Поначалу упражнения заключались в следующем: несколько человек
пытались достать одного из своих собратьев тупой стороной дротиков, а тот
отбивался щитом и уворачивался. Все проходили через это. Потом Дотим стал
усложнять уроки. Он отнимал у защищающегося щит или заставлял нападавших
бить не древком, а острием. Если у кого-то появлялась кровь, Дотим был
страшно доволен и заявлял во всеуслышание:
- Лучше получить царапину сейчас, чем в бою! Привыкайте к своей
крови: в серьезном деле пугаться ее нельзя.
С Калхасом он занимался отдельно. Впрочем, тут не надо было
нескольких человек. Калхасу казалось, что едва Дотим берет оружие, у него
вырастает еще одна пара рук. Аркадянин не поспевал за опытным наемником и,
хотя тот щадил его, упражнения то и дело оставляли на теле Калхаса ссадины
и синяки.
- Не волнуйся, - говорил Дотим. - Так, как я, сражаться умеет далеко
не каждый. Я не хвастаюсь, ты увидишь сам!.. Нет!.. Нет!.. Нельзя так,
нельзя! Нельзя думать, не нужно рассчитывать. Твои руки должны двигаться
сами собой. Доверяйся телу, а не голове, оно само решит как увернуться и
как нанести удар.
Когда Калхас измученно опускался на палубу, Дотим садился рядом с ним
и, смахивая пот, продолжал урок устно.
- Ты не сариссофор: ты не идешь в фаланге, где справа, слева, сзади
твои же соплеменники. Ты - аркадянин, значит должен убегать, прыгать,
метать камни и отбиваться в одиночку. Ты - высокого роста, но худ и гибок.
Так используй это! Приседай, качайся словно дерево в бурю, нагибайся,
подпрыгивай, обманывай. Пусть они бьют, если ты не станешь лениться, их
удары провалятся в пустоту, они минуют тебя!
- Минуют, - механически повторял за ним Калхас.
- А? Что? - растерянно переспрашивал Дотим. - Это что, ты
предсказываешь, или как?
Во время плавания Калхас несколько раз тешил Дотима, угадывая всякие
мелочи. Но когда тот пытался спрашивать о серьезных вещах, он отрицательно
качал головой.
- Нет. Не могу отвечать.
- Почему?
- Не могу. Чувствую, что сейчас не надо. Для всего свое время.

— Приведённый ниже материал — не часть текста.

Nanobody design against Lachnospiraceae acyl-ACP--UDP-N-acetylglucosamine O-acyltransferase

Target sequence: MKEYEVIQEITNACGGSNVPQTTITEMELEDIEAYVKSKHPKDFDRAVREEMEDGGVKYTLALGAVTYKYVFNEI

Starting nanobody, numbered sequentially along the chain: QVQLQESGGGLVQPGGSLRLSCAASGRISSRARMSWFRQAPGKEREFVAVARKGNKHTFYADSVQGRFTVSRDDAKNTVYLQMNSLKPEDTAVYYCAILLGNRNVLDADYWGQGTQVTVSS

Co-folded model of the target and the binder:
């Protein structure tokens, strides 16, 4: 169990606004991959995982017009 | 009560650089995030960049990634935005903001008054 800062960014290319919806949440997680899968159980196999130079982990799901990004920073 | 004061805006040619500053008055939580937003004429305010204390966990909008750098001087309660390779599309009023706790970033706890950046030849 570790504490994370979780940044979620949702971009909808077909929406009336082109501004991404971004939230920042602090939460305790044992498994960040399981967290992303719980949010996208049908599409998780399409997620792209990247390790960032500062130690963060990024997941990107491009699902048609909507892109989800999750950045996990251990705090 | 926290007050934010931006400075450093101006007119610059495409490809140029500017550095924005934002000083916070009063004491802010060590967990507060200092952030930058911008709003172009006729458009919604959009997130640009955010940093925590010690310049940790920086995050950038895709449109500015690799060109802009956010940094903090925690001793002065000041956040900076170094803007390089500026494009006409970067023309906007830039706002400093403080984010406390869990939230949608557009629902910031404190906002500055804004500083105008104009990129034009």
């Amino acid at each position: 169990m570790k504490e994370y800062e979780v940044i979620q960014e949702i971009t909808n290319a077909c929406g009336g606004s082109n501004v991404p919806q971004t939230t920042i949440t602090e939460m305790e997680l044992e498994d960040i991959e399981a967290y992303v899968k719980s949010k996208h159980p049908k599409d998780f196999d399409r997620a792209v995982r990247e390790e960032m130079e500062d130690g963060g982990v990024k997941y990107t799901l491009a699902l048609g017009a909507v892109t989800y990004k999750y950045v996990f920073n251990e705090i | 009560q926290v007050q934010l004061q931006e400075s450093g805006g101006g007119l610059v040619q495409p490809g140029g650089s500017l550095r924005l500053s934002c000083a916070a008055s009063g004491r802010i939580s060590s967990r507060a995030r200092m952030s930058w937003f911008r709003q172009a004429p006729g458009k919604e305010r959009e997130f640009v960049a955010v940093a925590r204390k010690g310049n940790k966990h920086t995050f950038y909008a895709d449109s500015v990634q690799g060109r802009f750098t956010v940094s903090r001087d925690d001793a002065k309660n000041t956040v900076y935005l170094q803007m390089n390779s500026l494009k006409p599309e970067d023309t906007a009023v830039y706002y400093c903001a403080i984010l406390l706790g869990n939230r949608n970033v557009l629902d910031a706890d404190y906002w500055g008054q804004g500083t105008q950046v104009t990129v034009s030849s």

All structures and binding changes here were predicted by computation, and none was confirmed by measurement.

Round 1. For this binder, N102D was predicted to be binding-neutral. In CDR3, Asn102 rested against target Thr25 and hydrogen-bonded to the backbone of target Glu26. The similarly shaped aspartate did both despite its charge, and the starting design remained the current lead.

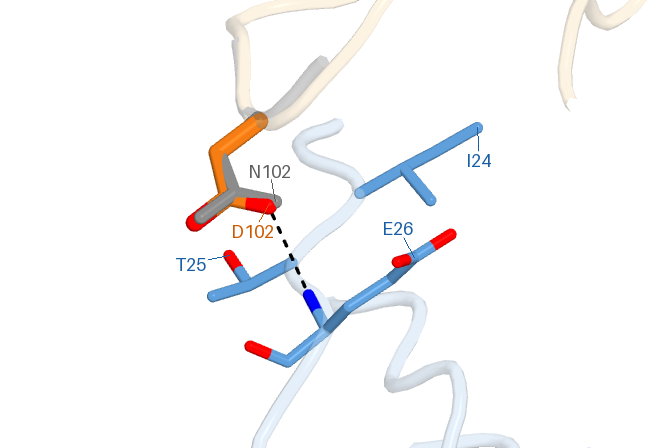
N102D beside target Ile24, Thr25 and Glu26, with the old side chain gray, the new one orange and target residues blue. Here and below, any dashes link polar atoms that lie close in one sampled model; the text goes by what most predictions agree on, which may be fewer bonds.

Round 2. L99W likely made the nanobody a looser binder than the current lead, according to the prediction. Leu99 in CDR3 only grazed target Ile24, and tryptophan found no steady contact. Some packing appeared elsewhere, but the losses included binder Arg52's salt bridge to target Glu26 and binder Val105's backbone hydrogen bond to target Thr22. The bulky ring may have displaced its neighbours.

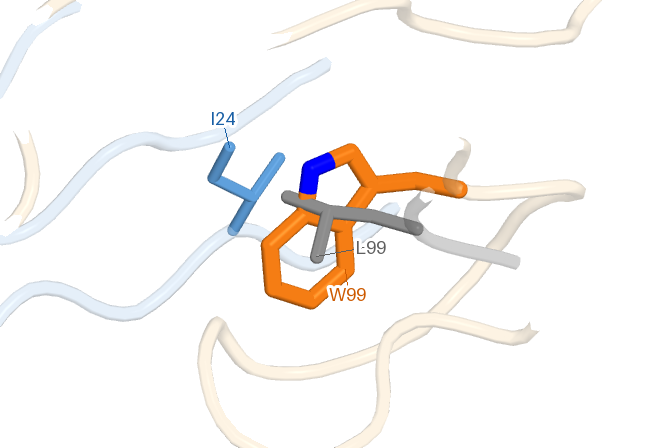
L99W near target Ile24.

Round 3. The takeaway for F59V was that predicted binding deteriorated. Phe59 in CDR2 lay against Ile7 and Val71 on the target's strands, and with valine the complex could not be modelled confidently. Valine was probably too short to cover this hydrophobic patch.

- Так ты знаешь, но не хочешь говорить?
- Не знаю и не хочу. Не время. Видишь, я тебе говорю: не время.
К счастью, Дотим не был навязчив. Наемник только многозначительно
поджимал губы:
- Хорошо. Пока подожду.
Учения продолжались ежедневно. Как заметил Калхас, ими были заняты
наемники и на других кораблях. Каждый раз, когда бывшие пастухи
утомлялись, Дотим говорил им:
- Вы думаете, что чему-то научились? Почти ничему! Но считайте, что
после сегодняшнего дня в первом бою от вас уцелеет на одного человека
больше, чем после вчерашнего. Только на одного, поняли!
Калхас не знал, верили ли своему командиру наемники. Сам он, считая
по вечерам синяки, был склонен верить.
На десятый день после отплытия из Эпидавра на горизонте опять
появился берег. На этот раз наемники не отвернули в море.

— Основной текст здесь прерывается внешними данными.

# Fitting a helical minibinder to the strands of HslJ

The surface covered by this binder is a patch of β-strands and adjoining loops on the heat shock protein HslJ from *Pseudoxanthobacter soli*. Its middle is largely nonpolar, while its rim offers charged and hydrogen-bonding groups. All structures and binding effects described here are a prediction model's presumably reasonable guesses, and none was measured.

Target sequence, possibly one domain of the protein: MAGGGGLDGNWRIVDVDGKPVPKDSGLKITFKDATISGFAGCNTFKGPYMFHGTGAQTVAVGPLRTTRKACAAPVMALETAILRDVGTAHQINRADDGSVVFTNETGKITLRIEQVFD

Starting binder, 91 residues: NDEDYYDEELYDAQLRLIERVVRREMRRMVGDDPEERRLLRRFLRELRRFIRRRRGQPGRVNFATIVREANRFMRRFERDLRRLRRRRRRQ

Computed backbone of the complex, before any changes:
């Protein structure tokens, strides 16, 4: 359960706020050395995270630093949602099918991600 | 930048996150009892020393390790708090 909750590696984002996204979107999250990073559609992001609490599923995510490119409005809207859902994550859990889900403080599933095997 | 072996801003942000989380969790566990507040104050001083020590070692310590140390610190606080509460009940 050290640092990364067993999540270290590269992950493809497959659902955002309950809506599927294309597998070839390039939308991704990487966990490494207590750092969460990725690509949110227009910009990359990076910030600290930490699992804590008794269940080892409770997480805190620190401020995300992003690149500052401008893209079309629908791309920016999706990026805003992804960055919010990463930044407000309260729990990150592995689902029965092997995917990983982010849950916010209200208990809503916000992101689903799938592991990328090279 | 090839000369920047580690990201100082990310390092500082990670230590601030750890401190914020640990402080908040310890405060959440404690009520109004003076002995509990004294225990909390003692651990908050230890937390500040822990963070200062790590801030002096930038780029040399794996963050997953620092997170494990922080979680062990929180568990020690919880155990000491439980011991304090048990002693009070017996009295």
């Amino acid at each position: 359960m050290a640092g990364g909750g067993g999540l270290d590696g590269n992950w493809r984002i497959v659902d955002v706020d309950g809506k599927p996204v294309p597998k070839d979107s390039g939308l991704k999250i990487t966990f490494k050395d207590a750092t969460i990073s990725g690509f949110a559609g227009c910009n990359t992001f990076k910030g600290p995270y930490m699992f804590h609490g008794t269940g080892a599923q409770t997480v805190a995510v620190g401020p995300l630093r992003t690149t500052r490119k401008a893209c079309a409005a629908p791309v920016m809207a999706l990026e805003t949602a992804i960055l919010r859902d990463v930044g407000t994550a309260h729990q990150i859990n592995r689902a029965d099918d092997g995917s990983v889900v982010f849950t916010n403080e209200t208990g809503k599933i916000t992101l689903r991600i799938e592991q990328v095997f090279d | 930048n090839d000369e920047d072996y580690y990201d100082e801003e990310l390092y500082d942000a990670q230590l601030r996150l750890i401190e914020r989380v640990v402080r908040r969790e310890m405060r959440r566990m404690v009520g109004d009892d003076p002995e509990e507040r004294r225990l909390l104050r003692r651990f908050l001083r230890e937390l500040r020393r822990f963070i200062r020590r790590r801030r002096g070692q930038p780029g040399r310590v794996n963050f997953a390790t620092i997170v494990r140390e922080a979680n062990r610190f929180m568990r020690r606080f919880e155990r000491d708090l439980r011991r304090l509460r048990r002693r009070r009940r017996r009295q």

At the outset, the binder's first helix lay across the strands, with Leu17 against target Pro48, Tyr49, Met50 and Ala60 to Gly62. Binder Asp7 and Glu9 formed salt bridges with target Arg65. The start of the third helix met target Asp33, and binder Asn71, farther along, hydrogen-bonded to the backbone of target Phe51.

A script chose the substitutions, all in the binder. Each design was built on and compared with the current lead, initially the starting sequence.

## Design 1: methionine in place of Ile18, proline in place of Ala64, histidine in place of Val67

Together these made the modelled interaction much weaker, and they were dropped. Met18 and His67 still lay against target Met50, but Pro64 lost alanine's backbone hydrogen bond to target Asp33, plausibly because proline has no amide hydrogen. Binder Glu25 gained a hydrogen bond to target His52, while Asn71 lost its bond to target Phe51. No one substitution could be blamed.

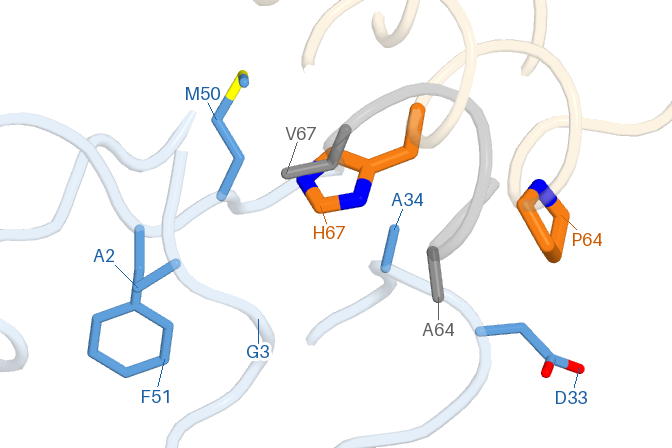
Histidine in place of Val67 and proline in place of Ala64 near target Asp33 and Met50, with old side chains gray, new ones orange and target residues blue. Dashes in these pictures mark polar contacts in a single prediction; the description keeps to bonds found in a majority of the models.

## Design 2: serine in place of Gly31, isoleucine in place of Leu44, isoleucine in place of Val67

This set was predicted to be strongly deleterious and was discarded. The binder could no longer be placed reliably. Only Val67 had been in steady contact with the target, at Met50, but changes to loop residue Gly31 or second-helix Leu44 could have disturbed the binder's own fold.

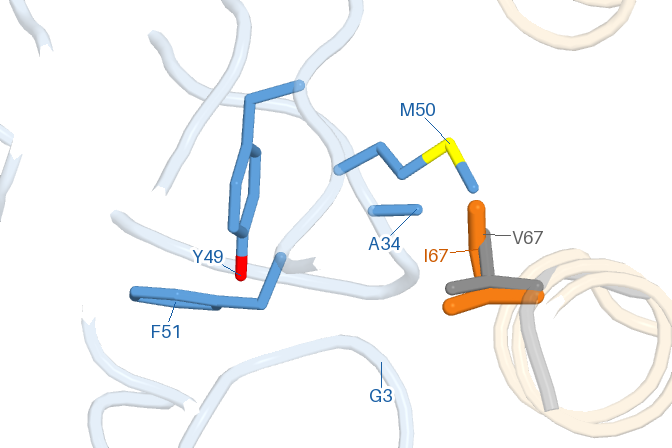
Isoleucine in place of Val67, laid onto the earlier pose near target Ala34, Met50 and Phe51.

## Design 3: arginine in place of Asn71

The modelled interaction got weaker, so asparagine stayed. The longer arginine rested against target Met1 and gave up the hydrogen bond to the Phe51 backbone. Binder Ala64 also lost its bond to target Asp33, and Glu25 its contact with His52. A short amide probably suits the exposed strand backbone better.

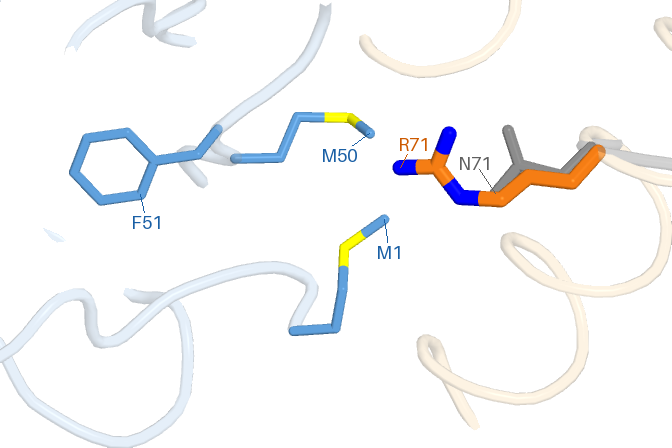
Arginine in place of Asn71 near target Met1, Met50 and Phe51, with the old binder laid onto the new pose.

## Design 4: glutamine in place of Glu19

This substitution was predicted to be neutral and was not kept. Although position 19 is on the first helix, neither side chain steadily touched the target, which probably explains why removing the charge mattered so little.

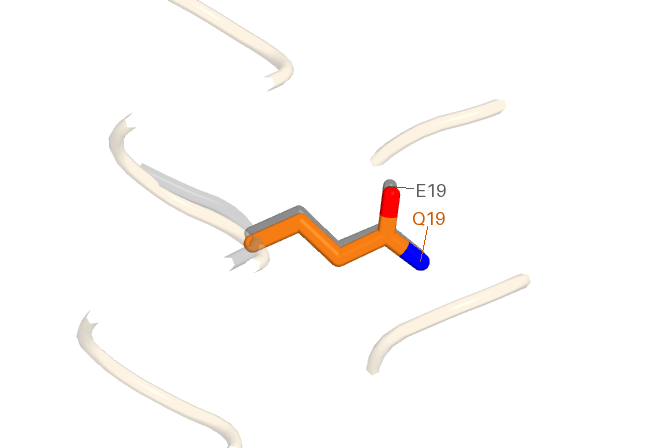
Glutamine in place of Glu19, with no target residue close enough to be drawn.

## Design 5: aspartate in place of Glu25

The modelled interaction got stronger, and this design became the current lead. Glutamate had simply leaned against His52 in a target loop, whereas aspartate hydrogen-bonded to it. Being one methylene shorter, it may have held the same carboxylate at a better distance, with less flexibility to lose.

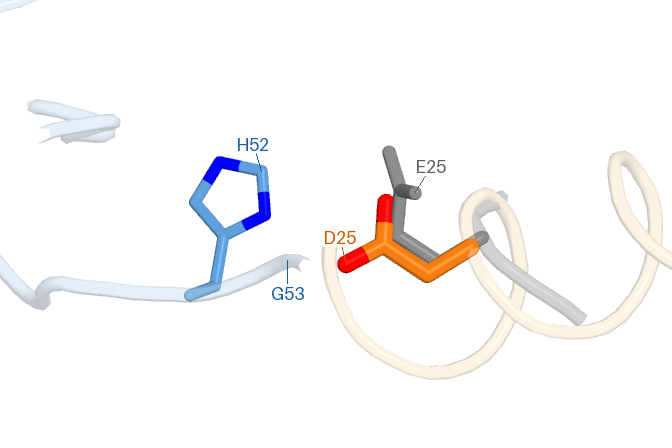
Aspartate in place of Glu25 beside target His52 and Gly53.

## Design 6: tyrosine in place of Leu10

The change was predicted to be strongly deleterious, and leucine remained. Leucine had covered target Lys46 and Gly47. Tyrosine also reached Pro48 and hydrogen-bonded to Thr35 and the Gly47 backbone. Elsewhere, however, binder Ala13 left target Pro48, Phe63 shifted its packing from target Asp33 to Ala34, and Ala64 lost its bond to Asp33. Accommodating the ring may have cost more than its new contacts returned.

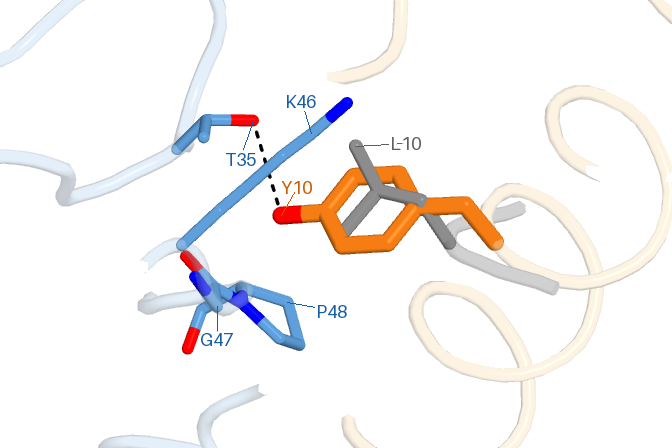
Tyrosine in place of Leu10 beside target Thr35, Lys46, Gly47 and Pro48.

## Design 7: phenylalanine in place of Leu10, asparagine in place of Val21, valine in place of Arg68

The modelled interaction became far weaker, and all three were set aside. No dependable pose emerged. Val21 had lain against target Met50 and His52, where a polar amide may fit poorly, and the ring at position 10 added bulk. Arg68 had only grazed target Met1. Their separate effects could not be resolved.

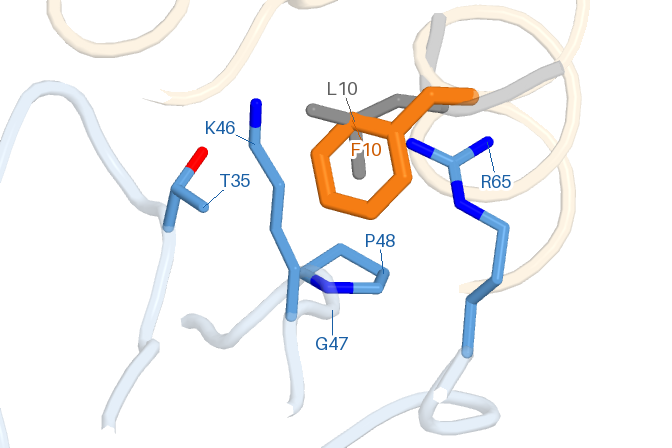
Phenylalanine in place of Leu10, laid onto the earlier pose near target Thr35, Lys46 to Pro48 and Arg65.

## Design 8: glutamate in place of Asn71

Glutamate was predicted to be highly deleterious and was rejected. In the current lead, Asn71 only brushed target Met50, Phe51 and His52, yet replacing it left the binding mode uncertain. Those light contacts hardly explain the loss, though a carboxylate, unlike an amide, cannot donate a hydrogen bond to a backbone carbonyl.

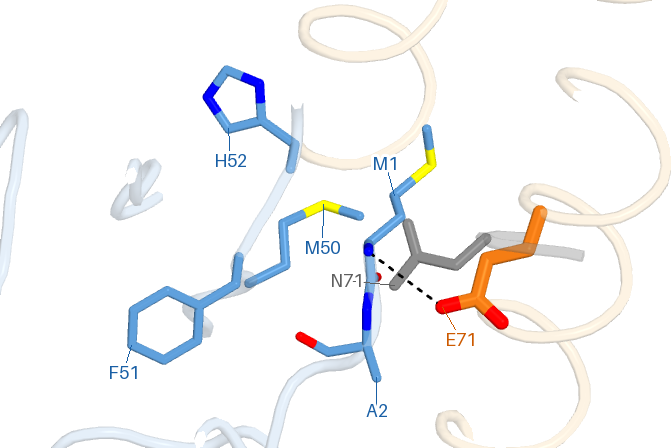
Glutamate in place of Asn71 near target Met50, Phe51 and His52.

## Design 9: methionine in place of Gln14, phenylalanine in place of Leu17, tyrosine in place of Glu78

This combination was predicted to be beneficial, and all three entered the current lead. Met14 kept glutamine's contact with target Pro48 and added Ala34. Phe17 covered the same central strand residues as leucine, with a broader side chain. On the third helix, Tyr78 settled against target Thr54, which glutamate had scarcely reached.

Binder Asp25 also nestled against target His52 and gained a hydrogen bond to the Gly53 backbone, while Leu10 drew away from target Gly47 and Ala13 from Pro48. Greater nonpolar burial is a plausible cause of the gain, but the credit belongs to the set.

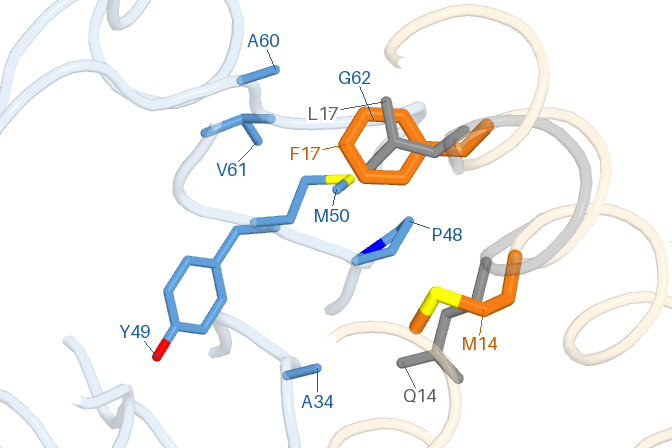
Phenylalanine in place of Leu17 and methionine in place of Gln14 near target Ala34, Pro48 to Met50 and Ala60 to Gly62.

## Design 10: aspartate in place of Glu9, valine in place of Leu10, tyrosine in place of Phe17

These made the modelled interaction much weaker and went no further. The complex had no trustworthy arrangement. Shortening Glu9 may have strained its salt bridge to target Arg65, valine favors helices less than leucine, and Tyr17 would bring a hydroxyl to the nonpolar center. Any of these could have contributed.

- Киликия! - громогласно объявил Дотим. - Теперь мы плывем вдоль
своих берегов. Осталось немного. Скоро сойдем на сушу!
Однако успокоился он рано. Следующим утром их разбудили истошные
вопли матросов:
- Корабли!
Поднявшись на палубу, Калхас увидел прямо по курсу длинные темные
силуэты трех триер. Капитан судна и Дотим, стоя на носу, пристально
вглядывались в их очертания, размываемые легкой утренней дымкой. Калхас
подошел поближе.
- Нет, это не киликийцы, - убежденно сказал капитан. - Это финикияне.

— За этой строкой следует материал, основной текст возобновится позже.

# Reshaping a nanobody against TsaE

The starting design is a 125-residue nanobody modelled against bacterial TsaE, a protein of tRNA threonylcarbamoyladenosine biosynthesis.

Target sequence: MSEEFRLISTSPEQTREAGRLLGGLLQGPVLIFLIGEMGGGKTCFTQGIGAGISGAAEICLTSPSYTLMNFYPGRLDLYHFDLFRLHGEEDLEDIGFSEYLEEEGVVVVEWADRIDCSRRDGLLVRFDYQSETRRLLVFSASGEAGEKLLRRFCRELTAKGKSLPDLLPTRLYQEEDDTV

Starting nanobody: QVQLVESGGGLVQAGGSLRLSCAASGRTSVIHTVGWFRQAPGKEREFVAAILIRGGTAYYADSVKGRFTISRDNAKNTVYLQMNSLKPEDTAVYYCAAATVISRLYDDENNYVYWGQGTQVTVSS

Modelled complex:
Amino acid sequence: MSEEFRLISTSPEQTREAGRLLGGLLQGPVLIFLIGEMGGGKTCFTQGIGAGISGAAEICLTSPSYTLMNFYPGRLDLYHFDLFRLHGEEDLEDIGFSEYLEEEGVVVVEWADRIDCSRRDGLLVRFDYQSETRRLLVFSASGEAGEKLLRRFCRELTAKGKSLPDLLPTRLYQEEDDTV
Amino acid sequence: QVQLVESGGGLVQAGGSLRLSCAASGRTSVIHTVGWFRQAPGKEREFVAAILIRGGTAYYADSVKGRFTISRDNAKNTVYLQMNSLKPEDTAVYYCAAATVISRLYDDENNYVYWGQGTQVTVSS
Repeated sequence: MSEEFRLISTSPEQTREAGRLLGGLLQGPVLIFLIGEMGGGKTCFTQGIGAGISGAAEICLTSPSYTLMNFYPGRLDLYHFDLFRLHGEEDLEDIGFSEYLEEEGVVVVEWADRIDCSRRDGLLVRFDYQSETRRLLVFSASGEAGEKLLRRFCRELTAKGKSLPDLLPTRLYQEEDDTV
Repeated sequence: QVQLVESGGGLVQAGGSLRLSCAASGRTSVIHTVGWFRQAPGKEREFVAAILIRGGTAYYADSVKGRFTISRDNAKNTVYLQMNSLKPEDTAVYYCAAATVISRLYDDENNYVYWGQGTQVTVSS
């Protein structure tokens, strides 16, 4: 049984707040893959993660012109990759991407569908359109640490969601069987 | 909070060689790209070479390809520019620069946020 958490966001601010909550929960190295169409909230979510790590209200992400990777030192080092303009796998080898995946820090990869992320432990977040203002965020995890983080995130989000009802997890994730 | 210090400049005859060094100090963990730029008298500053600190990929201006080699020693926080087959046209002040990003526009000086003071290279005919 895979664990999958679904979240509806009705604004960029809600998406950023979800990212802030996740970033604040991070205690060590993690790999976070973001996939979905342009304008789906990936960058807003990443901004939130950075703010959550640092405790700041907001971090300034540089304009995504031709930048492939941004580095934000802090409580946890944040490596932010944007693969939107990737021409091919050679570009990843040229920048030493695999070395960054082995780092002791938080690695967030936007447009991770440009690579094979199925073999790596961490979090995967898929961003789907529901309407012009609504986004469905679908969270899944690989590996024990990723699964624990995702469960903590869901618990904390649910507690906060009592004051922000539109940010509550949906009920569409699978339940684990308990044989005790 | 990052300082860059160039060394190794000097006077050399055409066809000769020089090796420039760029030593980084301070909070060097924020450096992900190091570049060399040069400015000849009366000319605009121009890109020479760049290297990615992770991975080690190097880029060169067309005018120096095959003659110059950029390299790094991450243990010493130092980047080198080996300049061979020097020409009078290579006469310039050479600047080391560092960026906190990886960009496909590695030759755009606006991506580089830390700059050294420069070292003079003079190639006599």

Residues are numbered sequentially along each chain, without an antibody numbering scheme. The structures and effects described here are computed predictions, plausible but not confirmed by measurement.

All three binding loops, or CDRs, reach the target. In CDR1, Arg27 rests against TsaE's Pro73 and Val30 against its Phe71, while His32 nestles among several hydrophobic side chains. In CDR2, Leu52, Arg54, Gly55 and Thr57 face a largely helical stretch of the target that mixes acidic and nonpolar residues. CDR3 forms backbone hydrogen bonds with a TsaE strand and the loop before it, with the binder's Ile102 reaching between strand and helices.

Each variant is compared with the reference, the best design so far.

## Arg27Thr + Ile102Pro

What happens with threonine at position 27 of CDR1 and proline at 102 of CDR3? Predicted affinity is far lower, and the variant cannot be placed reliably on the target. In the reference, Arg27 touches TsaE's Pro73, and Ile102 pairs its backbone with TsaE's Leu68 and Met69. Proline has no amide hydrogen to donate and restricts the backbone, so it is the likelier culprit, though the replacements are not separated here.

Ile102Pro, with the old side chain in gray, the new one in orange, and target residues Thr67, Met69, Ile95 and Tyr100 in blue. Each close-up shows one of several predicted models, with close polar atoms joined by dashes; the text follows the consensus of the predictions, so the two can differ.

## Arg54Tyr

Финикийские триеры. Или кипрские. Но, скорее, финикийские - слишком
длинные и приземистые.
- Что они здесь делают? - спросил Дотим.
- Откуда я знаю? - пожал плечами капитан.
Лицо Дотима выражало тревогу.
- ...Так. Раз боевые корабли, значит кто-то их послал. А кто пошлет
сюда финикийские триеры?
На триерах заметили торговые суда. Калхас увидел, как черные борта
ощетинились мерно передвигающимися ножками-веслами.
- Кто, кроме Птолемея, может заставить Тир, или Сидон отправить в эти
воды корабли? - мрачно проговорил капитан.
- Надо бежать, - согласился Дотим. - Поворачиваем к морю?